One group of boats had been patrolling for three weeks to the northwest of Ireland without finding a single ship; on the other hand, reports were coming in from all quarters of strong enemy air activity. How was it that the British were suddenly able to reinforce their air patrols in the Atlantic? What conclusions should be drawn from the fact that U-boats approaching a
convoy at night were very quickly attacked by destroyers deliberately detached for this purpose? The boats trying to attack the Gibraltar convoys, for example, found that the air and surface escorts had been considerably strengthened.
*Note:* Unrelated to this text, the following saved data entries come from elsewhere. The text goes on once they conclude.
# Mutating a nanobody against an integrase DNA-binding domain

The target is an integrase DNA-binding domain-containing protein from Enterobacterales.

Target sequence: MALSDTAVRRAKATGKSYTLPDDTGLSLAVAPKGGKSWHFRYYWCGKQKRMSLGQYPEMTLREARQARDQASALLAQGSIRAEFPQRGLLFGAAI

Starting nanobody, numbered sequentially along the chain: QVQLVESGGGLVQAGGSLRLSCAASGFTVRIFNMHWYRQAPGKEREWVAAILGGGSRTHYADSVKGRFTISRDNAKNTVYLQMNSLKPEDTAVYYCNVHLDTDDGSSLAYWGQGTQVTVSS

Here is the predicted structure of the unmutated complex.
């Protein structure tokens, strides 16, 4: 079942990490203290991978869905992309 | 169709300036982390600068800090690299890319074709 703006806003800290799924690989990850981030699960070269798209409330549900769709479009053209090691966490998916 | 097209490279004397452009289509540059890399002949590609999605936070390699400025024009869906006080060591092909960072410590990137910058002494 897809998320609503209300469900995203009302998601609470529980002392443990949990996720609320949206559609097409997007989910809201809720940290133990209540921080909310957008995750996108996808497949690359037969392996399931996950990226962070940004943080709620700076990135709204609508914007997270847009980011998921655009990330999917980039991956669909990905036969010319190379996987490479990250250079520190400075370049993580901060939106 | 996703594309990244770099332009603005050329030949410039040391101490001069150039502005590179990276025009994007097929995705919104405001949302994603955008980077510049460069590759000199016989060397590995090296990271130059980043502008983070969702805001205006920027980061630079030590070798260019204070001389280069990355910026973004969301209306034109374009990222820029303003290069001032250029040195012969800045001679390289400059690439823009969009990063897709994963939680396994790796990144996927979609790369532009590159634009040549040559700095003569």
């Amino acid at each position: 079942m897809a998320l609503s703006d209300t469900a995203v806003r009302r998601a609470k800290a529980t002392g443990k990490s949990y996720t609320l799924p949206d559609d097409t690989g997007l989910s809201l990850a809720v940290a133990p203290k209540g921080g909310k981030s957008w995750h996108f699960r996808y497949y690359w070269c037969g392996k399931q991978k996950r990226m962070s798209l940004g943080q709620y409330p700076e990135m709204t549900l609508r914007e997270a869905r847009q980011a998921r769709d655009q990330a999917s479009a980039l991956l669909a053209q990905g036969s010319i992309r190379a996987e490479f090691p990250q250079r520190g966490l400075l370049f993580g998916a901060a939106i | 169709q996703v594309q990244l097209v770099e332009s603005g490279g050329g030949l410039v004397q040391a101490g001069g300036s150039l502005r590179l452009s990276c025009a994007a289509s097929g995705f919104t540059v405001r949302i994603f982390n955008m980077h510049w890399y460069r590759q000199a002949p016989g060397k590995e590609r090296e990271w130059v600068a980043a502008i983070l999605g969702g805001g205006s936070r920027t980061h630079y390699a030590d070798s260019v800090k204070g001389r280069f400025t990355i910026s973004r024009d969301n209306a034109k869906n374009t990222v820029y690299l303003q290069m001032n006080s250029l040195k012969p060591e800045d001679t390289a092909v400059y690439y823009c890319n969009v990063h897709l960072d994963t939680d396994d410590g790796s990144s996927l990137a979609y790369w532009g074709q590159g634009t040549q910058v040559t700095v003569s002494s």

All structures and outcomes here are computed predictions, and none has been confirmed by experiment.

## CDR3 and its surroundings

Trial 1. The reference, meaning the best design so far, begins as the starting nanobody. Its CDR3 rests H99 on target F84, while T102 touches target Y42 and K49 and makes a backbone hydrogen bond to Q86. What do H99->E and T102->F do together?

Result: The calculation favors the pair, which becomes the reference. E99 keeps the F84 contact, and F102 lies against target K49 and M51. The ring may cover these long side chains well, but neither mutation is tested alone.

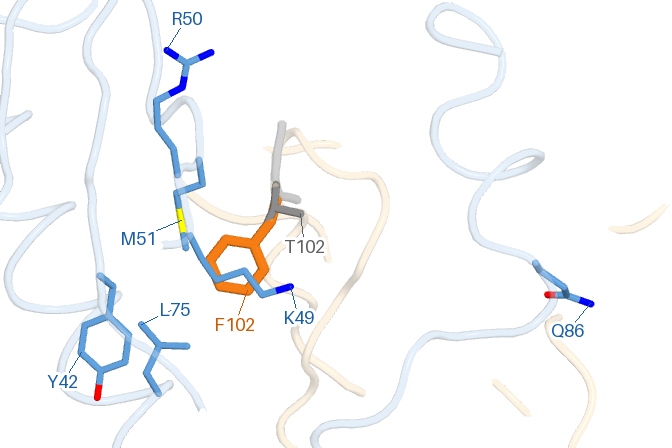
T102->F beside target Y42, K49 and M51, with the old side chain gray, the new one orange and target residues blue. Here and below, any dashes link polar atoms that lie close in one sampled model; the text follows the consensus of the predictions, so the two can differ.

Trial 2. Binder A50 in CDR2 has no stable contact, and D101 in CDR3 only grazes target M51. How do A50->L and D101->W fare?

The enemy had made much progress in the technique of denying approach to the U-boats; by day the outer screen prevented them from getting near enough to the close screen to identify the layout of the convoy as a whole, and by night the outer screen moved inward to reinforce the close screen, so forming an impenetrable cordon round the ships.
It was evident that the principal menace lay in the enemy's use of radar, and Commander Meckel, the Staff Communications Officer at U-boat headquarters, was called in to suggest possible antidotes. Meckel's first proposal was to find some way of covering the boats' hulls with a material that would absorb the radar impulses. He went on to say that a search receiver would have to be found that would register the enemy's radar transmissions; there might be some possibility of installing a search radar in the boats such as was used in destroyers and big ships, but he thought that this would have a very limited range in U-boats because of lack of height in the aerial. On being asked if it was possible that enemy aircraft were also using radar to locate surfaced boats, Meckel thought it highly improbable, as the necessary equipment would be too
heavy for an aircraft to carry. He then requested and received permission to discuss these problems with the Admiralty experts in Berlin.